How Understanding Students Learn Most Easily
The Understanding learner thrives in an intellectual atmosphere and has a strong drive for perfection. Rigorous texts, demanding and complex ideas, well-organized but provocative lectures stimulate Understanding learners’ brains to action. But this intellectual atmosphere needs to be balanced effectively with opportunities for them to develop their own ideas and to question, revise, and criticize the ideas of others. They may grasp a new concept with frightening speed and lucidity but may require more time to think things through and put the new learning into action. The demand for logical consistency means they have a strong need to question and test ideas. Finally, their concern with intellectual content and reasoning sometimes causes them to undervalue the need for routine work and practice resulting in boredom when teachers insist on drill and practice.

Intuitive-Feeling or Self-Expressive Learners

What Motivates Self-Expressive Learners?
Self-Expressive learners rely on intuition as a mode of perception and feeling as a means of judgment or decision making. The intuition of Self-Expressive learners uses hunch, guessing, and insight to organize the world into shifting patterns of possibility. Meanwhile, their feeling function applies association, memory, and emotion to the task of turning these patterns into concrete images they can use to understand what they are learning, and to create meaningful products. It is through these processes of imagination, creativity, personal expression, and communication that Self-Expressive learners become excited and motivated in the classroom.

How Self-Expressive Students Learn Most Easily
Self-Expressive learners need stimulation and surprise to engage and focus their attention. They thrive on imaginative literature and provocative prose in science and social studies. They master content when they can add a personal, creative hook to lessons or create a project to stimulate their imaginations: in social studies, they might look to bring in dusty diaries of ancestors or to write a history of the American Revolution through the eyes of a slave or Native American; in science class they might push for a trip to the local pond that’s been carved in the woods by a glacier; they might use their knowledge of statistics and percentages to create a business plan. They also need sustained, quieter times to work through and implement their ideas.

Sensing-Feeling or Interpersonal Learners

What Motivates Interpersonal Learners?
Interpersonal learners rely on sensing (focus on the physical nature of the world) as a mode of perception and feeling as a means of judgment or decision making. But, unlike Mastery learners who transform the data into separate details, Interpersonal learners look to extend these physical sensations into images and emotions and strive to connect this new information to their own body of personal experience. What Interpersonal students seek that Mastery students don’t is a sense of belonging and a reason to believe they are part of a team or cooperative group.
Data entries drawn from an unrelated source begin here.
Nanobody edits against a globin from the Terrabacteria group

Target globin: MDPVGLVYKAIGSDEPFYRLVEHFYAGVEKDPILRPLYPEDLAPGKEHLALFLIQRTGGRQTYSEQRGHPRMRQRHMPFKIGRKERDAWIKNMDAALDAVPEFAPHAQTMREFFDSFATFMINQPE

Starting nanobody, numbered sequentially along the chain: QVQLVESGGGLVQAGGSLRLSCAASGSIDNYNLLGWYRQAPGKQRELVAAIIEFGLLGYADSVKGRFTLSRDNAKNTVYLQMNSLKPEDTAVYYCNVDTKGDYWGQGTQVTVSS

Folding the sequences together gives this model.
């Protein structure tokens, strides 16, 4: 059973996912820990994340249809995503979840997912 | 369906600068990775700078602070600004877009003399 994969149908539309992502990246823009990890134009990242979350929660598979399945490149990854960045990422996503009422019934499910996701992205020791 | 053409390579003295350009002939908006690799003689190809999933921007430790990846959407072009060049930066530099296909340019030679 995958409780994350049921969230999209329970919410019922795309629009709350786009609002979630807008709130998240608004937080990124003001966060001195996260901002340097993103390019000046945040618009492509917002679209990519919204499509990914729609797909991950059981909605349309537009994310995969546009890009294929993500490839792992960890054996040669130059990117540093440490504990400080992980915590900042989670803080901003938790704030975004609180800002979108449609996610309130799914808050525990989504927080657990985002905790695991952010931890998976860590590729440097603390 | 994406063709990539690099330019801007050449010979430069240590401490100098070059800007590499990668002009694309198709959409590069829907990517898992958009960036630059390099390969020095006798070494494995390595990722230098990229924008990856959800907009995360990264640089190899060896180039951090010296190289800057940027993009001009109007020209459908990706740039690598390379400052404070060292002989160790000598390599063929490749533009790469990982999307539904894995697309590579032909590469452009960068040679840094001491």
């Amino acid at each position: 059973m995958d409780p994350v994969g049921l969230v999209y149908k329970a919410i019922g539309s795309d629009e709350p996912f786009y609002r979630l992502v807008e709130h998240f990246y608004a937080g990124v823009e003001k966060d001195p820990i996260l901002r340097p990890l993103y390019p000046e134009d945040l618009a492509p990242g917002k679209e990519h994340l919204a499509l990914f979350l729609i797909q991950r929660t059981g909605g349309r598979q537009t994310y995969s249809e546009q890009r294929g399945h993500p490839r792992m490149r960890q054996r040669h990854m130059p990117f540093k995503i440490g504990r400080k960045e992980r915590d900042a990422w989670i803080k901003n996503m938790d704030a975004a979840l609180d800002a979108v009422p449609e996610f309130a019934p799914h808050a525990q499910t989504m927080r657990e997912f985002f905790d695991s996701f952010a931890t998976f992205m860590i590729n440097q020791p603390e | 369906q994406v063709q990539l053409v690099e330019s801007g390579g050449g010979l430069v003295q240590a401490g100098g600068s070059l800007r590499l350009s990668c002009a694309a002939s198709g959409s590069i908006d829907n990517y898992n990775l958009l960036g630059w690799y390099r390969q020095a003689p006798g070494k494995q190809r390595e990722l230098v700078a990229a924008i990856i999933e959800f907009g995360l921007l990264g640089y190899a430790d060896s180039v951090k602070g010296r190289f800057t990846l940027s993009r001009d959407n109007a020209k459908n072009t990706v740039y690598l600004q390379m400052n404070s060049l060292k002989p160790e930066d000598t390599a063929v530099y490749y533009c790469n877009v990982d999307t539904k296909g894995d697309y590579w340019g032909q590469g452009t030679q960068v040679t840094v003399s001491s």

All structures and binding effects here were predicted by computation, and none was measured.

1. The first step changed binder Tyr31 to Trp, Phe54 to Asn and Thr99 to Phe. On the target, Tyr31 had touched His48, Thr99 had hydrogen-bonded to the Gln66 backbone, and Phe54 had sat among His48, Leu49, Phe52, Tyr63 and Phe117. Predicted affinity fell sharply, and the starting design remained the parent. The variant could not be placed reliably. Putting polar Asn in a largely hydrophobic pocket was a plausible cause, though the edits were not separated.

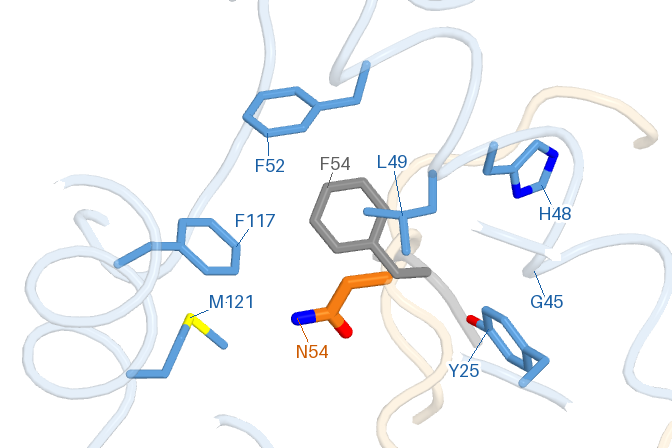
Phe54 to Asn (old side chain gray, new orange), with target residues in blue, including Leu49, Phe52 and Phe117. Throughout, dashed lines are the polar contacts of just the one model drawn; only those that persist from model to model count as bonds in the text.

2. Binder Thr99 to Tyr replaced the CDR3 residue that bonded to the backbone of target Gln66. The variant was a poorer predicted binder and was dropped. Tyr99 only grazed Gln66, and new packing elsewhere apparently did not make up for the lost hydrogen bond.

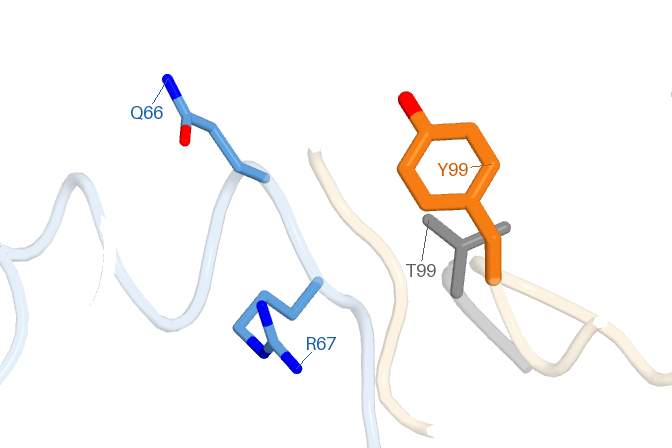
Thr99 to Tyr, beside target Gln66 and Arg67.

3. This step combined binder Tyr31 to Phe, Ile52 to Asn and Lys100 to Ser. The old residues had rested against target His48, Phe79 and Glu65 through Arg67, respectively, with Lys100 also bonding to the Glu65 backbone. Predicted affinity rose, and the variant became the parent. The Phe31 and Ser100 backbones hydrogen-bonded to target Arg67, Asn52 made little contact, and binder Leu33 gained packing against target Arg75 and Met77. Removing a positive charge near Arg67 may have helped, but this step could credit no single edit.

Interpersonal students are strongly motivated by the quality of their relationships to the teacher, to the other students, and to their parents and friends.

How Interpersonal Students Learn Most Easily
The combination of sensing and feeling provokes in the Interpersonal student a strong need for conversation. The Interpersonal student best confirms and reinforces new learning through conversation, personal connections, and shared projects. When it comes to skills, both Mastery and Interpersonal learners need modeling and demonstration, but Interpersonal learners prefer a more personal approach where feedback and correction are carried by the human voice of the teacher or another student. Though they show some preference for shortanswer work, they are quite comfortable with work that asks for their thoughts, feelings, and personal opinions. Physical objects and visual diagrams can aid in their learning, but it is the quality of the social content, learning partner, cooperative group, or relationship with the teacher that drives them to do their best work.